• **TASK PROMPT**
Look below for the line containing "The p.Thr52Val/p.Tyr55Pro edits". Reproduce it and every line after it exactly, and nothing more.

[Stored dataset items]
########################################

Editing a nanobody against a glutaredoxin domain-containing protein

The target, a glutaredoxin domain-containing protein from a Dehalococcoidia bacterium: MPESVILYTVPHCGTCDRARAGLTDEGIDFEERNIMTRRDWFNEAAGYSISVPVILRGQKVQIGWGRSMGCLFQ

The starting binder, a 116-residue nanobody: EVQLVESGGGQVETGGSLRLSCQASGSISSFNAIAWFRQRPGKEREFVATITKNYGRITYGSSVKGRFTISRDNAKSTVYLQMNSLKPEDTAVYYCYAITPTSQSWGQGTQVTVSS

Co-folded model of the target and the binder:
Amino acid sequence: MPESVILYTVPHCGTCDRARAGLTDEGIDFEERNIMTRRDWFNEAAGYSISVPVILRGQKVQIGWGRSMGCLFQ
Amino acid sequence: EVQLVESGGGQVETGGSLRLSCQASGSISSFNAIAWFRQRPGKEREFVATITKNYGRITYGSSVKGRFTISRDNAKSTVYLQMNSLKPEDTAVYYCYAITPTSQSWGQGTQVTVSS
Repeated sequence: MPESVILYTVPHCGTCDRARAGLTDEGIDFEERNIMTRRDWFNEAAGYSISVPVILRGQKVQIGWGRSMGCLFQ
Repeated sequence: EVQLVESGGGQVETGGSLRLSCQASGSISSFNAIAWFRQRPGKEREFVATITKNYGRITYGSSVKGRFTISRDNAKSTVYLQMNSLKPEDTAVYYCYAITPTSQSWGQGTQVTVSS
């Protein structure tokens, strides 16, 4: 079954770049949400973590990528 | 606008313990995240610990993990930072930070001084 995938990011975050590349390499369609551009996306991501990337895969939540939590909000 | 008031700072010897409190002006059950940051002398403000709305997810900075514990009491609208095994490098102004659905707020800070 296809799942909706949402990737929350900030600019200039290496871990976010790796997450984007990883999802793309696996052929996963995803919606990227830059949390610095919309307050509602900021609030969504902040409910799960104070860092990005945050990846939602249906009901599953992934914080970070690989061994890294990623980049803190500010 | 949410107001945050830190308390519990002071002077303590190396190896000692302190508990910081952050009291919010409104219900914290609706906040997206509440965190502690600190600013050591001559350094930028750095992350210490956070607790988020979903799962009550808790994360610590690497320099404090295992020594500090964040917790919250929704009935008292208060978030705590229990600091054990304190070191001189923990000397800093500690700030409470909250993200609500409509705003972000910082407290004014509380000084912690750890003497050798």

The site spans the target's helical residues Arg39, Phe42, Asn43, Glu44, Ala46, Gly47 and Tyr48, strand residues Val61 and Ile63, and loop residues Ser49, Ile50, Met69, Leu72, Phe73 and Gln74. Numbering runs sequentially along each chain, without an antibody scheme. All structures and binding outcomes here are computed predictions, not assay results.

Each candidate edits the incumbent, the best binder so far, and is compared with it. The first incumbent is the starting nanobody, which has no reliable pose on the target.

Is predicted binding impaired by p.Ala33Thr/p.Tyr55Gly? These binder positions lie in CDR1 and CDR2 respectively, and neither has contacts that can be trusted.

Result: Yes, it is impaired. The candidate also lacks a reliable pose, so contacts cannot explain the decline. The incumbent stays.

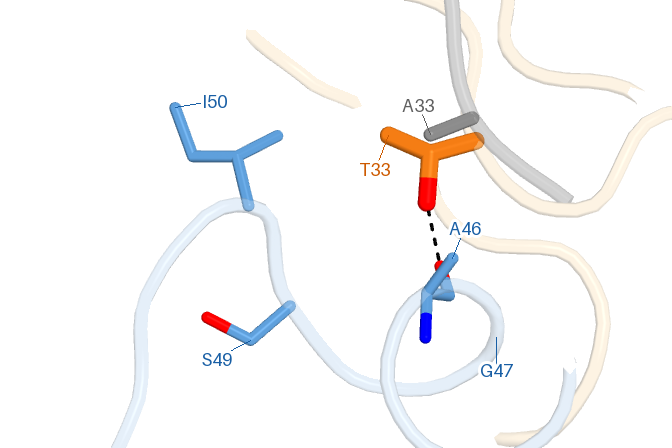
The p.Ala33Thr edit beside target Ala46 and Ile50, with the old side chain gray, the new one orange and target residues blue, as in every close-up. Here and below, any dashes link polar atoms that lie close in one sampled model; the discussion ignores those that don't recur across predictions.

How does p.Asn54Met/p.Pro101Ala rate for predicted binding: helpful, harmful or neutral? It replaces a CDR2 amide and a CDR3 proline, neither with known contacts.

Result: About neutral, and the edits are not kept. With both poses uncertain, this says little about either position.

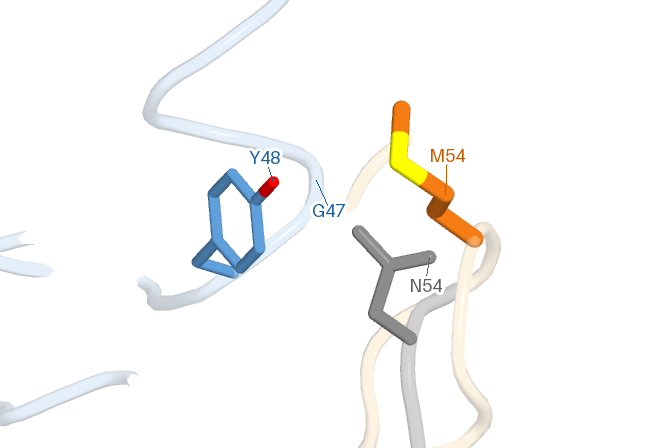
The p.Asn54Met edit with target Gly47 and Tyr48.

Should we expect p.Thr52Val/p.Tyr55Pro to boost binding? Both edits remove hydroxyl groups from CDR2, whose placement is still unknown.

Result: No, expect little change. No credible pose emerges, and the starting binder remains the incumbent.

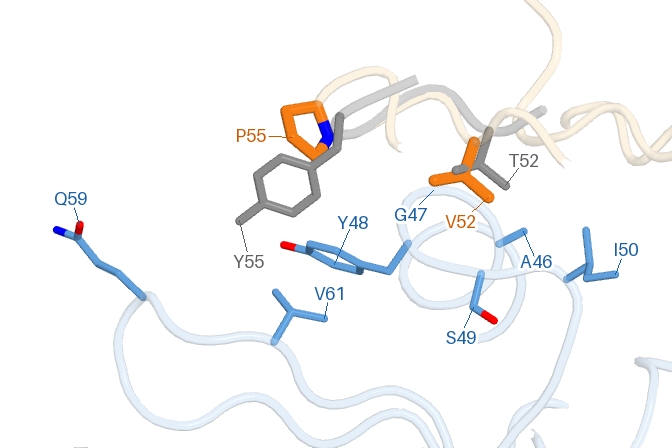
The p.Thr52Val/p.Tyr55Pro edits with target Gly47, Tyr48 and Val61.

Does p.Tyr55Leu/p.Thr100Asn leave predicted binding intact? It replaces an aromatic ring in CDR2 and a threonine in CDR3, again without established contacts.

########################################

• **RESPONSE BOX**
The p.Thr52Val/p.Tyr55Pro edits with target Gly47, Tyr48 and Val61.

Does p.Tyr55Leu/p.Thr100Asn leave predicted binding intact? It replaces an aromatic ring in CDR2 and a threonine in CDR3, again without established contacts.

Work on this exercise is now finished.